Старушка промолчала, перепуганная, не знала что отвечать…
— А, мать? Знаю мать… Ну, здравствуй, мамаша, поди поцелуй меня…
— Павел Павлыч, вы бы спать…
— Ага, — заревел он, — и ты не хочешь?.. Поцеловать меня не хочешь?.. Так… Э-эх, сукины дети, — ударил он кулаком по залитому вином столу, усеянному осколками разбитых стаканов.
Руку распорол в кровь и, глянув на нее, распоротую, окровавленную, вдруг утих.
Луша сейчас же стала ему завязывать тряпкой, а Грошев все целовал, целовал ее в голову, пока не подвели его к дивану. Ткнулся одетый, быстро уснул, мерзко-пьяно расхрапелся.
— Что это, Лушенька? — с тревогой спросила Арина Сергеевна дочь, указывая на Пал Палыча…
— А это, мама, на именинах он… случайно… Это ничего… Вы не обижайтесь; когда трезвый, — он хороший.
Всю ночь не спала — проплакала Арина Сергеевна, плакала и Луша. Но не разговаривали больше. Обе молчали.
В другой раз как-то зашла Арина Сергеевна, а он ночью снова пьяный.
— Сашка, Сашка! — кричит девчонку-прислугу, — что у тебя, подлая, лампадка не зажжена?
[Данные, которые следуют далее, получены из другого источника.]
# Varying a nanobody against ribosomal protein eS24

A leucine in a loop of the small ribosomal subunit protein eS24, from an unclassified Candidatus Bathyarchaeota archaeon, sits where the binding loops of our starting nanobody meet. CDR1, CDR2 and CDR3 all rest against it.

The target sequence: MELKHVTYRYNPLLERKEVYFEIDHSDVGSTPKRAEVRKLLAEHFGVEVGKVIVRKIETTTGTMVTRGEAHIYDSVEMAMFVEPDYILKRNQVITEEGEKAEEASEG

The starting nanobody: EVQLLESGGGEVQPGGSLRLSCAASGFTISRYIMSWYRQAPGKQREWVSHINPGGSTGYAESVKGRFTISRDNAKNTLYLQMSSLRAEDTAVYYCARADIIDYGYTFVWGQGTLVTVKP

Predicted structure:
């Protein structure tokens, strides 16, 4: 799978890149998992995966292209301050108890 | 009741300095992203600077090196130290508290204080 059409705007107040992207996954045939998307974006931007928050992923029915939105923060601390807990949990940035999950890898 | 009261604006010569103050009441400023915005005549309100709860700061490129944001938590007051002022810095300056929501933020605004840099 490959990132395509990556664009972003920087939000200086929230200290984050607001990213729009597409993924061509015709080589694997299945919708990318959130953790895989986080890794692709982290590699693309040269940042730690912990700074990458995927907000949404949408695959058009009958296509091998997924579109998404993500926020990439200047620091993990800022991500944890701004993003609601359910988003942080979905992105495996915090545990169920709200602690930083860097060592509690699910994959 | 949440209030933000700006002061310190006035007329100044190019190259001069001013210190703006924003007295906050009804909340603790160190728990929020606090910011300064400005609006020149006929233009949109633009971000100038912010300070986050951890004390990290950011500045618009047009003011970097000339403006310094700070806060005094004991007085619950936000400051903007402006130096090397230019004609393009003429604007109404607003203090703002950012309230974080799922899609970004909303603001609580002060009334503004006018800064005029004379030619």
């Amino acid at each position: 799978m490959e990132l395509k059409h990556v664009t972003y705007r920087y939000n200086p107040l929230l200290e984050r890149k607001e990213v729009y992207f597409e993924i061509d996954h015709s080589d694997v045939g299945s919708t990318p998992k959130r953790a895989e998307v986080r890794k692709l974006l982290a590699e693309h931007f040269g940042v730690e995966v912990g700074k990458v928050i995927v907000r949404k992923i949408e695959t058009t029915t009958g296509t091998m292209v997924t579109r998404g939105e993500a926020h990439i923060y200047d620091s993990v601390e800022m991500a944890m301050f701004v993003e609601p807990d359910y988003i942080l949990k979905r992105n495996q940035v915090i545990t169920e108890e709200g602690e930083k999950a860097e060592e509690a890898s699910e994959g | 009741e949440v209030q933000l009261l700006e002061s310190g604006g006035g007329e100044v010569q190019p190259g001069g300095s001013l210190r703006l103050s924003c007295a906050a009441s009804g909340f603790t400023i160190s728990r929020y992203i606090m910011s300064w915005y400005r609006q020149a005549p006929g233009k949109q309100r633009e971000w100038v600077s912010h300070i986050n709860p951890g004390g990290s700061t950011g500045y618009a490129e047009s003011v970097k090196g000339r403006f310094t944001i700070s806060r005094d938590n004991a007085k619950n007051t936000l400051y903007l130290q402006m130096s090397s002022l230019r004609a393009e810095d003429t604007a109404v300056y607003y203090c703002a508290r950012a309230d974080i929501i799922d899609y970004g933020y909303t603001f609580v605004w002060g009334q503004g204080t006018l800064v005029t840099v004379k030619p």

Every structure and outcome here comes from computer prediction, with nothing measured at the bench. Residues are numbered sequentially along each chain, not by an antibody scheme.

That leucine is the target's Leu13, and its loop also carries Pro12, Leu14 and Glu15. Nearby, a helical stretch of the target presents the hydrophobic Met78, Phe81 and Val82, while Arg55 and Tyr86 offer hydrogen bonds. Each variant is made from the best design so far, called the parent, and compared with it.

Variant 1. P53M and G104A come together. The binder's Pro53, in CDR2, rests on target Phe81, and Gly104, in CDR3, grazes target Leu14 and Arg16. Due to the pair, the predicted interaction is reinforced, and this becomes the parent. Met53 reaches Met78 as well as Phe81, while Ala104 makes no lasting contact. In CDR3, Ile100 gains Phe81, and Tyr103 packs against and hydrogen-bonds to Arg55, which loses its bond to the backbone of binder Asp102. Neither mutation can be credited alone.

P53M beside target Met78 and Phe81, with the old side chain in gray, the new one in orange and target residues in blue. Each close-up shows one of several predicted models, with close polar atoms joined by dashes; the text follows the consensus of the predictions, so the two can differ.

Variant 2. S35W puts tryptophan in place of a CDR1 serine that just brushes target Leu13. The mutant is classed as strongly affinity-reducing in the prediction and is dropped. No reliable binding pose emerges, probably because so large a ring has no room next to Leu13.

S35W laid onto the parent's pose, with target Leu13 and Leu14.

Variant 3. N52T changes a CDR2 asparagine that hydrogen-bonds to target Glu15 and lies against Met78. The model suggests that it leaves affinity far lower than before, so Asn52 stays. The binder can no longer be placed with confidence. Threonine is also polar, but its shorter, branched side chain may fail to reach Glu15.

Девчушка, было, за лампадку, а он стук ей по затылку. Выхватил лампадку от иконы, да плесь ей в лицо остатками масла.
— Живо, дрянь поганая!
И когда девочка налила, зажгла:
— Сашка, молись! — скомандовал он.
Девочка робко зашевелила пальцами по лбу, по плечам, по животу.
— Да не так, со слезой, гадина!
Девчушка растерялась окончательно, и смешно, так жалостно, зашмыгала носом…
— На колени! — ревел Грошев.
Девчушка кувырнулась на колени.
— В поклоны! Да крепче лбом по полу стучи, сука!
— Оставь, Павлуша, оставь! — подошла, было, Луша и взяла его за руку…
— Прочь, Лушка, прочь!.. А ну сама молиться! С Сашкой…
— Павлуша, подумай…
— Молиться! сейчас же! — бросился он на нее с кулаками.